**Task description**
Find the lines holding the string "salt" in the data, then copy all of them.

**Data records**

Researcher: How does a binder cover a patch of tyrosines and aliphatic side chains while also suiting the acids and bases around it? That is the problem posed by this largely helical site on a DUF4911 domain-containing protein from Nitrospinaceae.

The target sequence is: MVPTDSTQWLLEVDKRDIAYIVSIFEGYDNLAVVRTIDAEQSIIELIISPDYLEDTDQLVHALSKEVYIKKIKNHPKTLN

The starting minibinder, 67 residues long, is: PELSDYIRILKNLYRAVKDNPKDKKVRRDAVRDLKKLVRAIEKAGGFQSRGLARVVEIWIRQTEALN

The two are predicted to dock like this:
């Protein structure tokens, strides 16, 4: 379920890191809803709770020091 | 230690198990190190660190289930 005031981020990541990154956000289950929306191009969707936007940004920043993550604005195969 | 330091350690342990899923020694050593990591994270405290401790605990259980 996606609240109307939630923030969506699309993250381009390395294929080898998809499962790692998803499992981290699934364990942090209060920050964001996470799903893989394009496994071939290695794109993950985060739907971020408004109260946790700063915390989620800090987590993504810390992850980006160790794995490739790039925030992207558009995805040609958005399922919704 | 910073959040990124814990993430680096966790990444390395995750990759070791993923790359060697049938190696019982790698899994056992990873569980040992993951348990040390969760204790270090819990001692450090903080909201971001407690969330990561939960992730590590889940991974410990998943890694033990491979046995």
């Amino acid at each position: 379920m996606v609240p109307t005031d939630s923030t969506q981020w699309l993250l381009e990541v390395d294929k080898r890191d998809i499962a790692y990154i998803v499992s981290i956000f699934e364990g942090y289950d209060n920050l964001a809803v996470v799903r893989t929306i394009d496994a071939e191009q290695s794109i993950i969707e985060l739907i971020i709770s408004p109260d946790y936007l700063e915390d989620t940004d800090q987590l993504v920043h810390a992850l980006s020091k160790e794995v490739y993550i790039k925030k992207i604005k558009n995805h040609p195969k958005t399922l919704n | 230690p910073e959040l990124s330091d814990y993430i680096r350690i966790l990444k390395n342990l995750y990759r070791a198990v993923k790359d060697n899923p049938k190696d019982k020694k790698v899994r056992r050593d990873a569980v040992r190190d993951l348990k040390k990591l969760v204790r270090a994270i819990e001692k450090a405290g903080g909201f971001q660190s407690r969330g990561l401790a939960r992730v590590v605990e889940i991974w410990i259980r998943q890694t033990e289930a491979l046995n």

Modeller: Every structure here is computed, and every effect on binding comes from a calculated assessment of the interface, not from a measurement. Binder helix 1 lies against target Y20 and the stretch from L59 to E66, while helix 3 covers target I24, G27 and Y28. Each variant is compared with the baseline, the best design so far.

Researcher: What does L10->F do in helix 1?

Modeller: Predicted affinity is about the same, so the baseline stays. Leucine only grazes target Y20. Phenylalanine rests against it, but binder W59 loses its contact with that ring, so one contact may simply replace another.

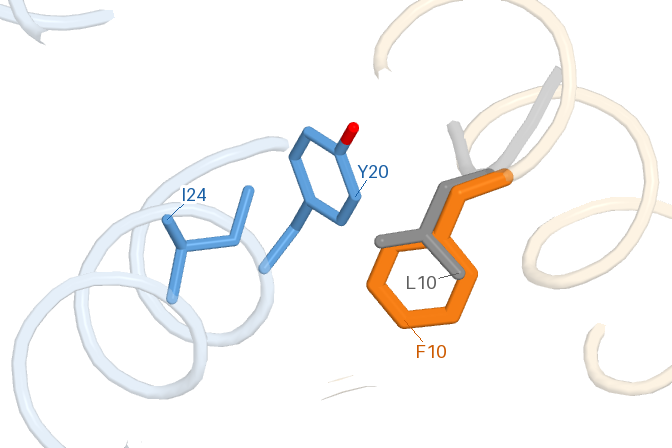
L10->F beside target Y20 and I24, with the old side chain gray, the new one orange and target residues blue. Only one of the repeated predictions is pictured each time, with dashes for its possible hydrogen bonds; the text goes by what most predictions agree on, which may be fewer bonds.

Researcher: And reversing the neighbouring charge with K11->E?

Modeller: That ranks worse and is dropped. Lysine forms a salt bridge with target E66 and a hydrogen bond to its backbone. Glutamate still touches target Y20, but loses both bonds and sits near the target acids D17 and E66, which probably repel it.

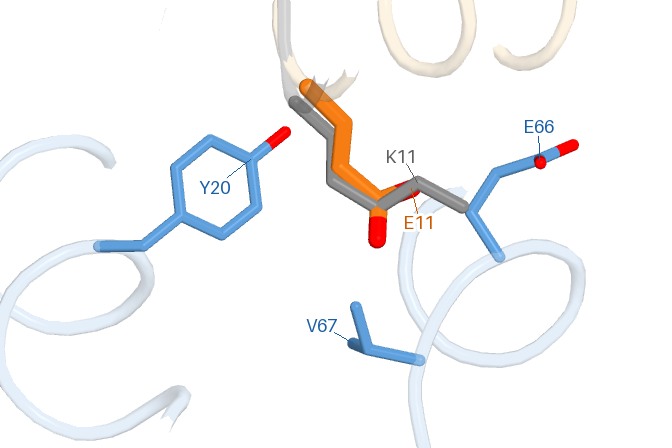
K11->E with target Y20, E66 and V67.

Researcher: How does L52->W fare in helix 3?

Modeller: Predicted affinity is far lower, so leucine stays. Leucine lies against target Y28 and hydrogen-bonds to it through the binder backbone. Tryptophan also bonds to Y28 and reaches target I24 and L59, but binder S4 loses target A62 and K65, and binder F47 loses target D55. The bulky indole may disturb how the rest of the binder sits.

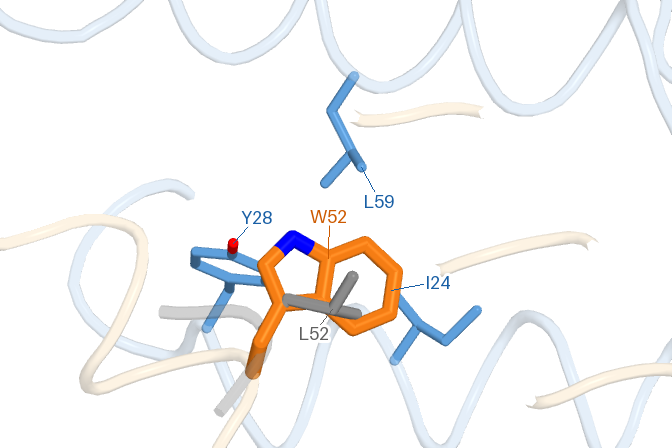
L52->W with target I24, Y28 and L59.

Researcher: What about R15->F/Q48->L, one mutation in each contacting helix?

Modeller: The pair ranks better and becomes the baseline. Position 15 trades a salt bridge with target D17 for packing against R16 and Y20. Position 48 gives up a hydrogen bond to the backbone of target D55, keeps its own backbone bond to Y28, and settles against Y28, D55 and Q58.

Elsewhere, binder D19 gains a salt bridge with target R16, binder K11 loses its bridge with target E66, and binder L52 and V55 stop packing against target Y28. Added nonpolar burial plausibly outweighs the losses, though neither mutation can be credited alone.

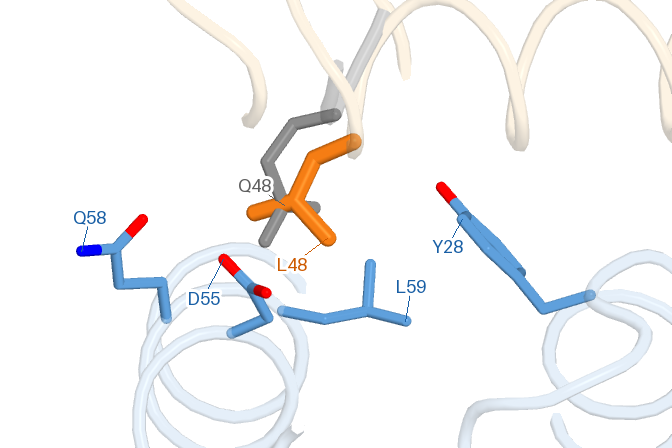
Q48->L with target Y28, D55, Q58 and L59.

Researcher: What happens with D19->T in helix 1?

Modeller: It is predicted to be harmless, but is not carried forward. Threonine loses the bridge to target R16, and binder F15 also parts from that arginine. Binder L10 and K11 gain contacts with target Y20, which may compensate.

**Your solution**
Modeller: That ranks worse and is dropped. Lysine forms a salt bridge with target E66 and a hydrogen bond to its backbone. Glutamate still touches target Y20, but loses both bonds and sits near the target acids D17 and E66, which probably repel it.
Modeller: The pair ranks better and becomes the baseline. Position 15 trades a salt bridge with target D17 for packing against R16 and Y20. Position 48 gives up a hydrogen bond to the backbone of target D55, keeps its own backbone bond to Y28, and settles against Y28, D55 and Q58.
Elsewhere, binder D19 gains a salt bridge with target R16, binder K11 loses its bridge with target E66, and binder L52 and V55 stop packing against target Y28. Added nonpolar burial plausibly outweighs the losses, though neither mutation can be credited alone.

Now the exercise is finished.